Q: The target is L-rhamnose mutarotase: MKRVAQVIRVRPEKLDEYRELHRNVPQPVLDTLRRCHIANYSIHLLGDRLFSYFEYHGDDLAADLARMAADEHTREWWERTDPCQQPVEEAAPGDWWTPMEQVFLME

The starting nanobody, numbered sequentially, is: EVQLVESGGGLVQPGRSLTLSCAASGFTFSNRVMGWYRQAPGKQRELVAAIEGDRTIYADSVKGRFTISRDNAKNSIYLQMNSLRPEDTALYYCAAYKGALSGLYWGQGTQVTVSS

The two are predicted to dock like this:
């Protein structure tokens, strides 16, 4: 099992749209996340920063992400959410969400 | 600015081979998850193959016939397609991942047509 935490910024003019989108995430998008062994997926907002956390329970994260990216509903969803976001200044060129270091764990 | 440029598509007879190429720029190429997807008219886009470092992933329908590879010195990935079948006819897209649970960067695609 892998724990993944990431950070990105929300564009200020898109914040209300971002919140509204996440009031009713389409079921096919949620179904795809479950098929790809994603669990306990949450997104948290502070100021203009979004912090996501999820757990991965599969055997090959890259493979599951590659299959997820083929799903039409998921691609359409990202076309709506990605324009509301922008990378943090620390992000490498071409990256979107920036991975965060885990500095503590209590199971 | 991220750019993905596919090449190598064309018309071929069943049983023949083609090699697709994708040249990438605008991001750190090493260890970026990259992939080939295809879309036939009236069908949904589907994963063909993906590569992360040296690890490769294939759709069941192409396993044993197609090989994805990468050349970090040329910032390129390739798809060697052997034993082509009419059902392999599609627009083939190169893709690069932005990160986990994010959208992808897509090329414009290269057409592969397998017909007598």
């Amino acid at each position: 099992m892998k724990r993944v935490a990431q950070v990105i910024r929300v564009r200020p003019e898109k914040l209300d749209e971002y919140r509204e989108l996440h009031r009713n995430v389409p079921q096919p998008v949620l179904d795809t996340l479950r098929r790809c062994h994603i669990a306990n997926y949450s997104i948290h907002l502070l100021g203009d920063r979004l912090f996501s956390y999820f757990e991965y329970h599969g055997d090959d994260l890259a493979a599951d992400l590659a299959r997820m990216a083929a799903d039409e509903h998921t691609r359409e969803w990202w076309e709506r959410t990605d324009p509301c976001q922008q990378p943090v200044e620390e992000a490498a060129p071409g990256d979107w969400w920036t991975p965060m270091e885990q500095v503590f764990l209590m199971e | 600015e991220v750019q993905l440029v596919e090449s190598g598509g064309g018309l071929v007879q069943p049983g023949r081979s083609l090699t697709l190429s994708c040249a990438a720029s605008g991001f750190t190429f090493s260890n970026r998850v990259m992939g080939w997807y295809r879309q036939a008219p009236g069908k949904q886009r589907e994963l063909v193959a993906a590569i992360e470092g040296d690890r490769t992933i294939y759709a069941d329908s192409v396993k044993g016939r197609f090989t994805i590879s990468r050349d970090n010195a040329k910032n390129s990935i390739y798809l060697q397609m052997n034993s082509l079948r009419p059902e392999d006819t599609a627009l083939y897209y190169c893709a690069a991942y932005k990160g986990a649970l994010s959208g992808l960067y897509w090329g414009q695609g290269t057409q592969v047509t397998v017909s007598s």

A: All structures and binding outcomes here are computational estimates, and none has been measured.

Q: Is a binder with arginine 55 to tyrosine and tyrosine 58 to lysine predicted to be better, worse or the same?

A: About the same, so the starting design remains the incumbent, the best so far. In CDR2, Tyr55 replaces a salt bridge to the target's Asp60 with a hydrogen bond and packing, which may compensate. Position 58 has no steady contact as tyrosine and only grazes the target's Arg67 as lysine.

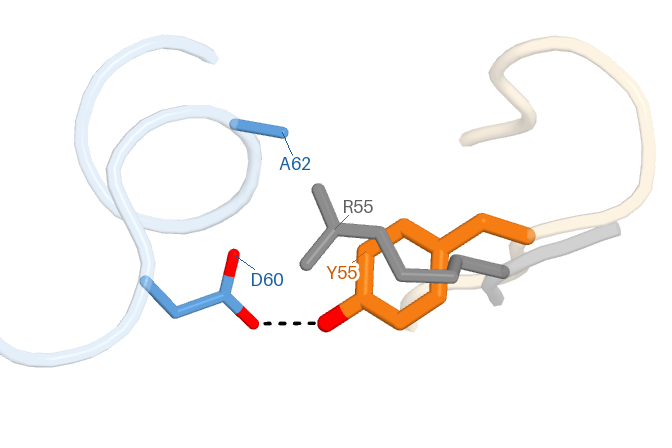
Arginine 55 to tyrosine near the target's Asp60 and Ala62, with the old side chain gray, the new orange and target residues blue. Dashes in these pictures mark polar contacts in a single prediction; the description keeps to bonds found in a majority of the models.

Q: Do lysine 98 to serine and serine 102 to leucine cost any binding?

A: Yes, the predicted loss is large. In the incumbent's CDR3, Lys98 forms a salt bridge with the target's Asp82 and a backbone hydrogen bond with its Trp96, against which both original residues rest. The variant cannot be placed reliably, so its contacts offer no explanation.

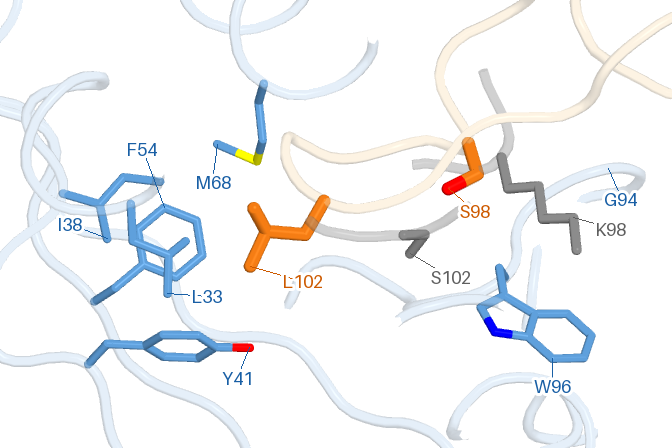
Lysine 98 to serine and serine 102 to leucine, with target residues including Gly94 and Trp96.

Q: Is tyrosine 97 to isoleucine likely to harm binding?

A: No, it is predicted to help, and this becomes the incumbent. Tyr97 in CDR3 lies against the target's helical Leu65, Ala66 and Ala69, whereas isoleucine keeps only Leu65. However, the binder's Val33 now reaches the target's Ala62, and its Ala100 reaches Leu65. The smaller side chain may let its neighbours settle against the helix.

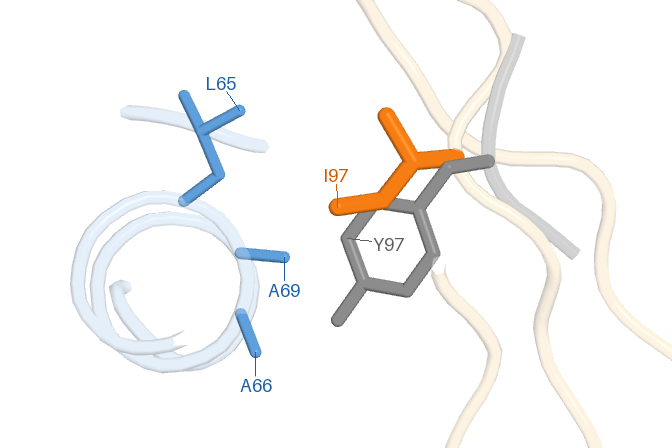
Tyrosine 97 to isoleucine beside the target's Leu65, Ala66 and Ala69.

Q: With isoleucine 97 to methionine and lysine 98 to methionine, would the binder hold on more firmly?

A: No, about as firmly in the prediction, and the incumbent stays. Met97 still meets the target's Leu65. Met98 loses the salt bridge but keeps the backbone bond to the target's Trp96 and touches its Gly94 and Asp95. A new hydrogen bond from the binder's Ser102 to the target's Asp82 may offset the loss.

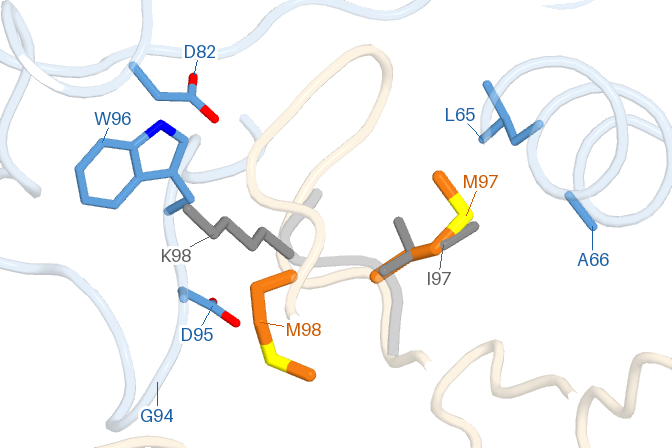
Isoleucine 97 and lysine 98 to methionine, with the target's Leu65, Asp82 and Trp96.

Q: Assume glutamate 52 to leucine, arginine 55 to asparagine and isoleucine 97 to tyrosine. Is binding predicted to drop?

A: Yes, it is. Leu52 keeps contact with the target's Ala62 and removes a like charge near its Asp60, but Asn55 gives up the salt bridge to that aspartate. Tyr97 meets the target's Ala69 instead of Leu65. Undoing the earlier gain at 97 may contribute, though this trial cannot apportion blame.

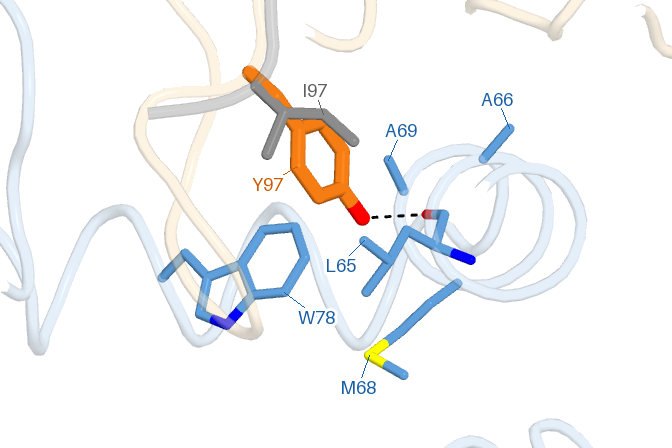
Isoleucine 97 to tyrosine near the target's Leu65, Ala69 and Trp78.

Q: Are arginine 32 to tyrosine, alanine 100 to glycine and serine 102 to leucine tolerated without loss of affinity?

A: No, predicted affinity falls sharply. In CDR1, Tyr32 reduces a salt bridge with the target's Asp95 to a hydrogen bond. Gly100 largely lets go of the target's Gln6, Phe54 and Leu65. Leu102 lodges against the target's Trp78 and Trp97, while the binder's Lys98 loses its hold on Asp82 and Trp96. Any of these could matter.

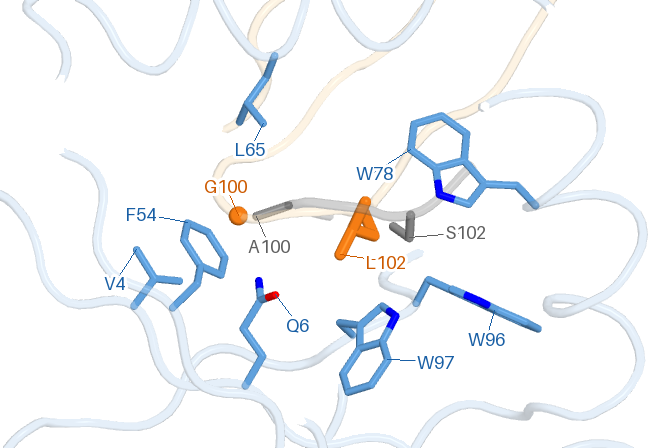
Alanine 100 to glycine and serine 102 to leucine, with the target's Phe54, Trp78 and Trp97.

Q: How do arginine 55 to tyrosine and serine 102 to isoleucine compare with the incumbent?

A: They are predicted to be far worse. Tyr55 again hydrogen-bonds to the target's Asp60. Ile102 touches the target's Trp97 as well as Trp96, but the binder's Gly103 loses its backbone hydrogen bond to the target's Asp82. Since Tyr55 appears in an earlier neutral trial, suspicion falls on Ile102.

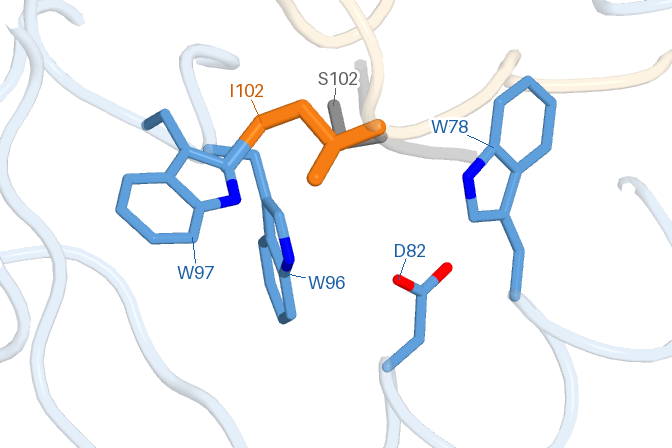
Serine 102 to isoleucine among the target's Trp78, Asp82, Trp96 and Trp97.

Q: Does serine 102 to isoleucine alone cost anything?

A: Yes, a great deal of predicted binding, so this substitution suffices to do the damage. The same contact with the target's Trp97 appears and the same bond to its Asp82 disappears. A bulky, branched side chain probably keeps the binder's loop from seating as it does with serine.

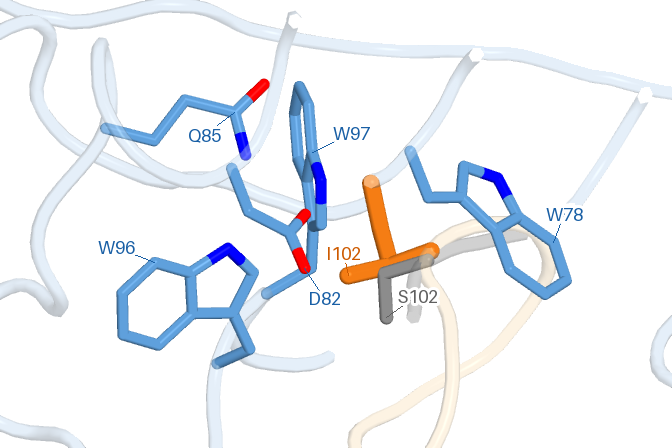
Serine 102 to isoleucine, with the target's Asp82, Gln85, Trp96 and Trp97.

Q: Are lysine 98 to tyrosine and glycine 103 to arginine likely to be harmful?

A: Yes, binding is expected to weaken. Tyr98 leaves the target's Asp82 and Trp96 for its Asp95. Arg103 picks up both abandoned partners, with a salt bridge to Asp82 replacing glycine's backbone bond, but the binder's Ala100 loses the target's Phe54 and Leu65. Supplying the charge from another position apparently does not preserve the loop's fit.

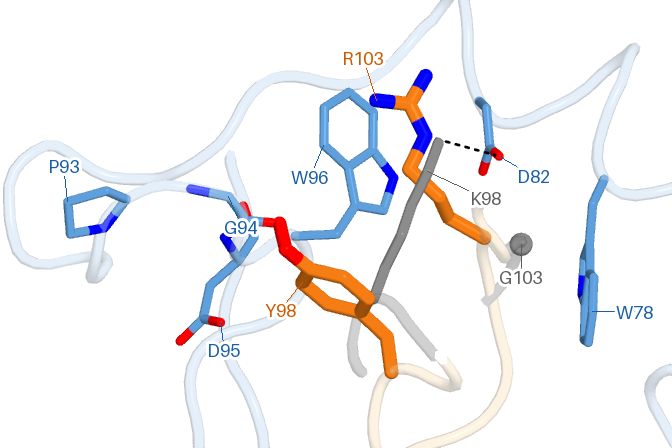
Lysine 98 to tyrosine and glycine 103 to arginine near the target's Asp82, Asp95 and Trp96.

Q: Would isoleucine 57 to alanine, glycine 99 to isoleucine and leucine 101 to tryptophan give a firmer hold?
* * * *
§ PROBLEM DETAILS
Starting at the line that contains "Lysine 98 to tyrosine and glycine 103 to arginine near", write out every line through the last one in the data above, exactly as it stands.

§ ANSWER BOX
Lysine 98 to tyrosine and glycine 103 to arginine near the target's Asp82, Asp95 and Trp96.

Q: Would isoleucine 57 to alanine, glycine 99 to isoleucine and leucine 101 to tryptophan give a firmer hold?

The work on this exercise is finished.